洗完澡的人正在吹头发,见他回来,将吹风机调到最低档。
“她睡了么?”
“睡了。”
谢译走过去,接过吹风机继续着她刚才的步骤。
发丝在指尖滑动,差不多干了,关了机器,室内骤然清净。
望着镜子里长发及肩的倩影,鲜嫩的少女气息洋溢四处,她总是长不大。
谢译不自禁靠过去将她搂在怀中。
“宝宝……”他低声呢喃,在她耳畔吐热气。
祝福被他的耳旁风吹出一身疙瘩,这个昵称带着不可描述的后劲,后腰出抵着一根硬邦邦的灼热,夫妻多年,她太知道他的心思了。
“那个……”忽然转身,手搁在男人的胸膛上,意欲抵挡什么,大约徒劳。
“什么?”谢译很有耐心得反问,细吻落在她的唇角。
“谢谢她……不离家出走了吧。
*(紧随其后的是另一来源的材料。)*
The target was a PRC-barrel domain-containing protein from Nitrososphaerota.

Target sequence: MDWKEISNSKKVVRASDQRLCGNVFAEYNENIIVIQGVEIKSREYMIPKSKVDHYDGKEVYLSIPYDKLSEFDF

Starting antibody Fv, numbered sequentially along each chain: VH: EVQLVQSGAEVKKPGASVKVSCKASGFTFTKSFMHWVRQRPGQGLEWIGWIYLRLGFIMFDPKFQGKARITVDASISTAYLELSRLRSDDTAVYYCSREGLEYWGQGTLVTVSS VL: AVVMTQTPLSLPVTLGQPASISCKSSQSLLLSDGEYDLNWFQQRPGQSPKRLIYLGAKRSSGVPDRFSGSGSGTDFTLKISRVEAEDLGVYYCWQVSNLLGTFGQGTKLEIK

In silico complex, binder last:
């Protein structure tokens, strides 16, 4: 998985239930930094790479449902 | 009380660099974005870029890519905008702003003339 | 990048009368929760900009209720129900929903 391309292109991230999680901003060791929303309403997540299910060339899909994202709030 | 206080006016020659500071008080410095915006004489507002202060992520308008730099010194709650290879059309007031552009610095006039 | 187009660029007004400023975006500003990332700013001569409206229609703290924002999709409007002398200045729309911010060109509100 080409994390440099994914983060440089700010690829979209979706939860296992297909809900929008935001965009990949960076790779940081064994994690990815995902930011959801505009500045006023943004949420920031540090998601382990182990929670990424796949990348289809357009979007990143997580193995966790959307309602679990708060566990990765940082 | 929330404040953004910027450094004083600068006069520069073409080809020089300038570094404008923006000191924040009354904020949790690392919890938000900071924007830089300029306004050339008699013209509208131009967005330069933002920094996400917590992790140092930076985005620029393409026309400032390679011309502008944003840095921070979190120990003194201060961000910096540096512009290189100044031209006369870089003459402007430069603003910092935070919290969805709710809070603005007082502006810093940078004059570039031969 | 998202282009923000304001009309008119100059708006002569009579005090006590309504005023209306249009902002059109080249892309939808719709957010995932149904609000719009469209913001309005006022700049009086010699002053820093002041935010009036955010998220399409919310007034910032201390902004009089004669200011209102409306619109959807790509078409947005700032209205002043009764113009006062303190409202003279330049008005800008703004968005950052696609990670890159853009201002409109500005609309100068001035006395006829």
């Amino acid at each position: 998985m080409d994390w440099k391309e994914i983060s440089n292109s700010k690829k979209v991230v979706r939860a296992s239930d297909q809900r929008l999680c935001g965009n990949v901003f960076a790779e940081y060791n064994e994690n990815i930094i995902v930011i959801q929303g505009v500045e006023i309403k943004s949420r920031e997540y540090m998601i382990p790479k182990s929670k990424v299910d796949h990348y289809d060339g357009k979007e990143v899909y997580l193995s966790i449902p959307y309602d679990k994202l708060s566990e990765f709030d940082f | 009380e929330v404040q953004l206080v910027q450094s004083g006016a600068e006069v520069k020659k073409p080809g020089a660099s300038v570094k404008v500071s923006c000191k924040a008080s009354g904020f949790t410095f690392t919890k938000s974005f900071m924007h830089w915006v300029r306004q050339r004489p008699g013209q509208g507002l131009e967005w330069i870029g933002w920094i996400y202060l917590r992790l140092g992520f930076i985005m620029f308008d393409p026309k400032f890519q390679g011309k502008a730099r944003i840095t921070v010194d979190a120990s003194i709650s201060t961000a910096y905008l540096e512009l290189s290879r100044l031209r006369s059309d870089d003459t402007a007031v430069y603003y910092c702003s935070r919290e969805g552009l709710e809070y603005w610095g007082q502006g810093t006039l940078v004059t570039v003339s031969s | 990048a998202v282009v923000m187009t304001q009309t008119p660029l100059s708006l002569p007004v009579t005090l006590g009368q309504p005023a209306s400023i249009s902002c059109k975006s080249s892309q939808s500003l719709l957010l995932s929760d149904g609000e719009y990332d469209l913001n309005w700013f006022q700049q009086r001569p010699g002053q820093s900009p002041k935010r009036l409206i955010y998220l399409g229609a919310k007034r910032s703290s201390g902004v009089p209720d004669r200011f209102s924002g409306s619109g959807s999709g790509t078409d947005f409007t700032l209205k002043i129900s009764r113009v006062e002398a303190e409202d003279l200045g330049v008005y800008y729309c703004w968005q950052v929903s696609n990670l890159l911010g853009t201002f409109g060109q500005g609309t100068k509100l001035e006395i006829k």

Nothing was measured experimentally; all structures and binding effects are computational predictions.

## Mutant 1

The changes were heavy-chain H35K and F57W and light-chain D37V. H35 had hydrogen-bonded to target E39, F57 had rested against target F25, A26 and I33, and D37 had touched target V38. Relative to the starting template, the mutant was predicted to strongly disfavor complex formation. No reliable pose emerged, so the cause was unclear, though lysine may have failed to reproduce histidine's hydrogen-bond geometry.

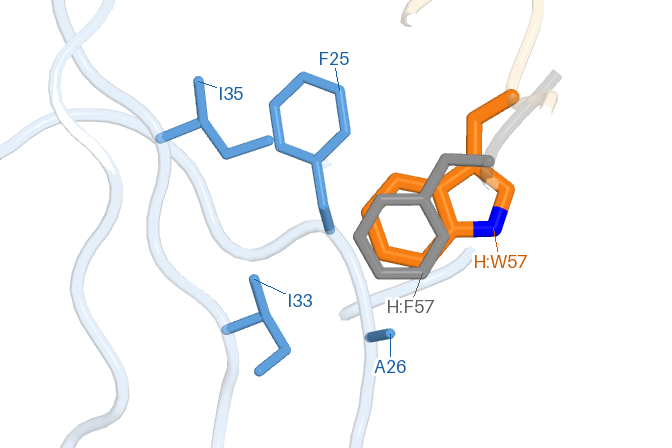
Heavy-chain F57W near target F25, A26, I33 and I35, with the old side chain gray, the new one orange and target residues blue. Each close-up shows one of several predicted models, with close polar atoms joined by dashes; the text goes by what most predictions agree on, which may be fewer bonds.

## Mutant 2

”她最关心的还是这件事。
“她能跑哪儿去。”谢译浅笑地看着她。
“那些玩具……”
“都被转移到花园的储物间了。她可比你想得周全,零食玩具一样没落下。”说到最后一句竟藏着几分得意。
前几日,管理花园的工作人员说储物间里多了几样儿童玩具,他一看,全是女儿的宝贝。
再从庄姨口中听了几句离家出走的戏言,里外一合计就有了故事大纲。
“她那么小,也不知从哪学来的,难不成这离家出走也有遗传?”
谢译揶揄着看她,那双眸子含着笑,发着光。
祝福被他轻描淡写一句话戳到痛处,又说不出什么话来反驳,顾自气恼。
谢译更乐了,被她瞪了依旧怡然自得,捏着下巴,一个吮吸落在她软糯的脸颊肉上。
是真的吮了又吸,软肉在唇舌里啃了一口,留下一个不深不浅的牙印。
祝福被他这样的吃法惊到,腮帮子都酥了。
抬手在脸颊上抹了一把,都是口水,很嫌弃得擦在他的手臂上。
“你干嘛。”
罪魁祸首很是大言不惭:“欺负你。”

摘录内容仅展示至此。